» What the task asks
Filter the entries that follow, copying every line in which the word "Neither" appears.

» Data for this task

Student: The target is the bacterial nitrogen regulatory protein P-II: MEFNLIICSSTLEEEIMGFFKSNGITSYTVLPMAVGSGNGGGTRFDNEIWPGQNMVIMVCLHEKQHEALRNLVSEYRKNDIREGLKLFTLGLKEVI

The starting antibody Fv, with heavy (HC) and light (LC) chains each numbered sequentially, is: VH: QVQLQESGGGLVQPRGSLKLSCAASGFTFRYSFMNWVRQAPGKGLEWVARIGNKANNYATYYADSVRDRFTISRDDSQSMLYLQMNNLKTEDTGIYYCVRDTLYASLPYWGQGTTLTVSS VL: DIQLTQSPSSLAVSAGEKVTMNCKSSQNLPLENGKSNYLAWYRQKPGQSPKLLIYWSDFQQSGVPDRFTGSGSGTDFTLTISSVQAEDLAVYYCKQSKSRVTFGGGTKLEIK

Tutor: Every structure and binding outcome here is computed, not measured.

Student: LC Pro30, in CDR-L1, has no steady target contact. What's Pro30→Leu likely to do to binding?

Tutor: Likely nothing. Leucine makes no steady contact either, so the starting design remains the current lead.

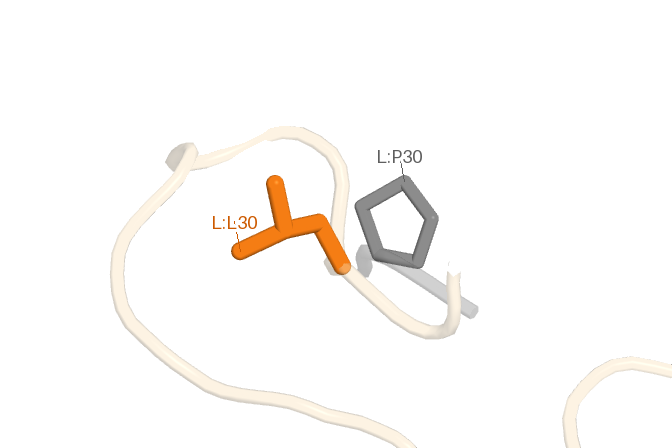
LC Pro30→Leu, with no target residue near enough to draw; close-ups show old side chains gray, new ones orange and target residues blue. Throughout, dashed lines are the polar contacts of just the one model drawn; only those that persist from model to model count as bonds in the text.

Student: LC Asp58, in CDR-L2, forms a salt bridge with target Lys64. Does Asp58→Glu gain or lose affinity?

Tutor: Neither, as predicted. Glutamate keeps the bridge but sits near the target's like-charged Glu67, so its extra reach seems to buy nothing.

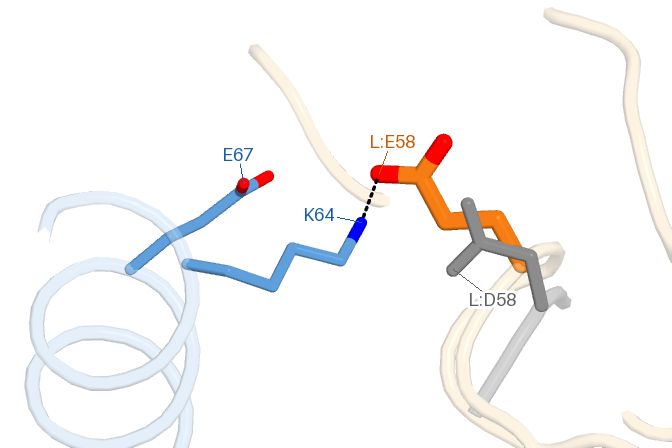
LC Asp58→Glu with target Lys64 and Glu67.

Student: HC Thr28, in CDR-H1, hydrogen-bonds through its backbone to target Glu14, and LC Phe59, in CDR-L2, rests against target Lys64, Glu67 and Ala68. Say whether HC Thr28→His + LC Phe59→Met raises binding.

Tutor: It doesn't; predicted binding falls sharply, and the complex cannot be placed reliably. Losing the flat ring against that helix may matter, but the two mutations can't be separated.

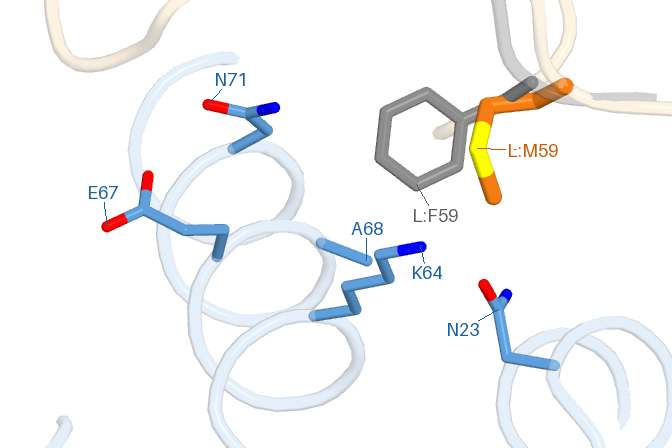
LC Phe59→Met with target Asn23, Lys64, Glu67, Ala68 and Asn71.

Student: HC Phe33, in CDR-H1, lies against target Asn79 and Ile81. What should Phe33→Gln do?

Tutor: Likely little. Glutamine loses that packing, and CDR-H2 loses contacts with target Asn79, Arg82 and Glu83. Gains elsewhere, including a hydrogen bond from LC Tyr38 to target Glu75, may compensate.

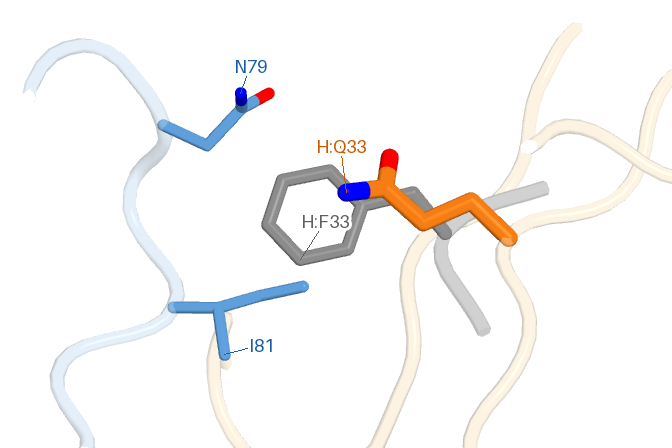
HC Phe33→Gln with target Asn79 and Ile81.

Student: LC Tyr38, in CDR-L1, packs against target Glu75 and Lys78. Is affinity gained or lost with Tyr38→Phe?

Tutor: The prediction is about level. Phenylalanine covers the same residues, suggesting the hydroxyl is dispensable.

---

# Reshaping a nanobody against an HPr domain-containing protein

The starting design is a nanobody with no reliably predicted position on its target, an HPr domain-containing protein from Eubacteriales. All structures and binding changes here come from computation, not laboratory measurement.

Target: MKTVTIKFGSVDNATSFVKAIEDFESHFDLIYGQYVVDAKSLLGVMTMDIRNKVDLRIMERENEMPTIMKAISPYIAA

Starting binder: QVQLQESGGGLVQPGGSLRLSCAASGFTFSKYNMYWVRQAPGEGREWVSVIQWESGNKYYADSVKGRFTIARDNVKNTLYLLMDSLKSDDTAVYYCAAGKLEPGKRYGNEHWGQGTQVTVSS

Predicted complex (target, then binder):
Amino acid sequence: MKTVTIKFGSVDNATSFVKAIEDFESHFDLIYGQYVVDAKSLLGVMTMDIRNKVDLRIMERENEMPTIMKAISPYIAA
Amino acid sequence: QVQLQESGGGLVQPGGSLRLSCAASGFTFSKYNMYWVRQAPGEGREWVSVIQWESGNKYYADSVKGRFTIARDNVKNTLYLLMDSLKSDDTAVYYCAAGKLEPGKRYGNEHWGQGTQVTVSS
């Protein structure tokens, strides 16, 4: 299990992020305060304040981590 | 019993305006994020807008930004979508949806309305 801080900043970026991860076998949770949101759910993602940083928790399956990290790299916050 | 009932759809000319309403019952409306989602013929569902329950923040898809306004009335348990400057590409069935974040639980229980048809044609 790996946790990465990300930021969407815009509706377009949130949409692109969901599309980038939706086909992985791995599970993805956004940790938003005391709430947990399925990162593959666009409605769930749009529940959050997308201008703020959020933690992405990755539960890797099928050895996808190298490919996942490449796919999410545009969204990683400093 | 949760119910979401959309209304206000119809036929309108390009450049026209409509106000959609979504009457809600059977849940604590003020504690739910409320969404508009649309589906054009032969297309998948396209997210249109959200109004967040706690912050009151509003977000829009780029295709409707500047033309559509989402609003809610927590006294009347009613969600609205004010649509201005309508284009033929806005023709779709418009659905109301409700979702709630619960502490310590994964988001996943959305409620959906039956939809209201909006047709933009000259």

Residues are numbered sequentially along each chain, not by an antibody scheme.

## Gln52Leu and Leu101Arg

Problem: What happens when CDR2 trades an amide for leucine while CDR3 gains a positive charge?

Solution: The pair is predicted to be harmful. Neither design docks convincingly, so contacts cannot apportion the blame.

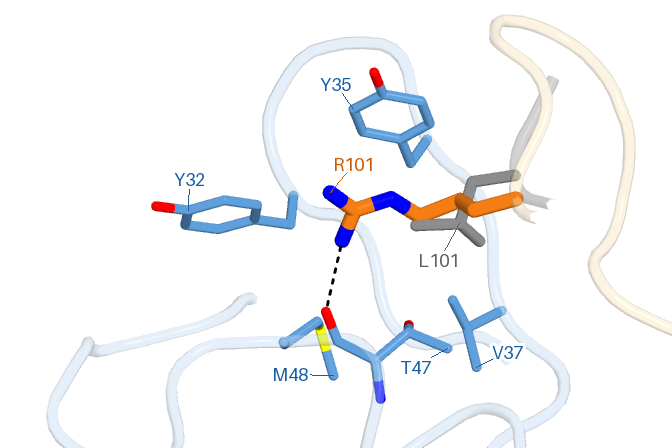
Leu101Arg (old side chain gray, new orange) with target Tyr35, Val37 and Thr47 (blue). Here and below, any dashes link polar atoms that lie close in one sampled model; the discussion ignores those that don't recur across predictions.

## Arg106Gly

» Exercise response
Tutor: Neither, as predicted. Glutamate keeps the bridge but sits near the target's like-charged Glu67, so its extra reach seems to buy nothing.
Solution: The pair is predicted to be harmful. Neither design docks convincingly, so contacts cannot apportion the blame.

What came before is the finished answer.